Point Out Your Content: Utilize the HTML5 Outline-Algorithm

HTML5 introduces new semantic elements accompained by the definition of a new algorithm to calculate the document-outline from the mark up. There are plenty of good explanations of these new possibilities, to point out your content in a more controlled way. But the most of these explanations fall short, if it comes to how to put these new markup into use, so that it results in a sensible outline of the document, that was marked up.

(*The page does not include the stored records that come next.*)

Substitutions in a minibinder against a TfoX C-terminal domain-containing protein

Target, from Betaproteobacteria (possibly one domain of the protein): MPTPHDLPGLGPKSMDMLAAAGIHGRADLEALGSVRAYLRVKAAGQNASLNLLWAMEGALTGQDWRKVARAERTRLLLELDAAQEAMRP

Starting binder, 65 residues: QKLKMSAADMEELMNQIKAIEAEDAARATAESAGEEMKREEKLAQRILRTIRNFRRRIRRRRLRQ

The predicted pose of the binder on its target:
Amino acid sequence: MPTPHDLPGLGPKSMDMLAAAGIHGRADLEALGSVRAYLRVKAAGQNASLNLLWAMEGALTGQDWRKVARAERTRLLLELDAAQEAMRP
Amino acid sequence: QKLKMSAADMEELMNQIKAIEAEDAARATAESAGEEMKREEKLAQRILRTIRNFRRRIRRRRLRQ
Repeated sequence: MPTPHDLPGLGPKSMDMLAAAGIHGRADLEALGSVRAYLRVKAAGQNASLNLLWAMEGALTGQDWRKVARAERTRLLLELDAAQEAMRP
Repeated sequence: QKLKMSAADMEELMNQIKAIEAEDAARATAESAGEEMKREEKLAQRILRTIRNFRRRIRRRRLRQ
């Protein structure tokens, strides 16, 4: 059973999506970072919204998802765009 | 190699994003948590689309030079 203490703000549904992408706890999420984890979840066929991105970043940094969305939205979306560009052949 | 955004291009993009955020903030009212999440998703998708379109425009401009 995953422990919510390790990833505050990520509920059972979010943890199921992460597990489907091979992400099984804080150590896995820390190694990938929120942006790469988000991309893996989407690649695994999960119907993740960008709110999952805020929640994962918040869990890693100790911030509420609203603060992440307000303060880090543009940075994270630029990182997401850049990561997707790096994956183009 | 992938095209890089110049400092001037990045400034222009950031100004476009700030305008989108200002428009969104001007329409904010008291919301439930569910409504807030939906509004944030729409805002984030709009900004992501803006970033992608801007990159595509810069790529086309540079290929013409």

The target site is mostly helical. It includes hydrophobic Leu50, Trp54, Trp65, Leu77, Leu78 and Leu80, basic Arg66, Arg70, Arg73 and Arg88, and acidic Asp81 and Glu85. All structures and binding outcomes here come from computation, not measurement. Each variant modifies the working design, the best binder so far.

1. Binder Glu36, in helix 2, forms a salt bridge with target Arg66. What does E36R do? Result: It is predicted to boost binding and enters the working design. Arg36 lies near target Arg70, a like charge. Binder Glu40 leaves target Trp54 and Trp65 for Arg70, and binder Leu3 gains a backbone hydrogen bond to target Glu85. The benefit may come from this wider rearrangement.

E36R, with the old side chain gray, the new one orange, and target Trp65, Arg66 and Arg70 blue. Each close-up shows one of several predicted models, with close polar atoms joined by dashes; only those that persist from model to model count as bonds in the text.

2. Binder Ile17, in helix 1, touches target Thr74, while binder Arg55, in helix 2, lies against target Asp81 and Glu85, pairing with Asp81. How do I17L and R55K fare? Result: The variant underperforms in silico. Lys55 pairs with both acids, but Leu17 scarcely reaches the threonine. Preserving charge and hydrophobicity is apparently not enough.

In this article I will try to explain, how to use the new semantic markup, to produce an outline, that is usable as a real content table of the document – not just as an partially orderd overview of all headings. I will do so, by showing simple examples, that will illuminate the principles behind the new markup.

All Messed Up!

Although, the ideas behind the new markup seems to be simple and clear, nearly nobody accomplishes to produce a sensible outline. Even the big players, who guide us through the jungle of the new specifications and are giving great explanations about the subject, either fail on there sites (see by yourself with the help of the help of the h5o HTML5 Outline Bookmarklet), or produce the outline in the old way by the usage of h1-h6 only, like the fabulous HTML5-bible Dive Into HTML5.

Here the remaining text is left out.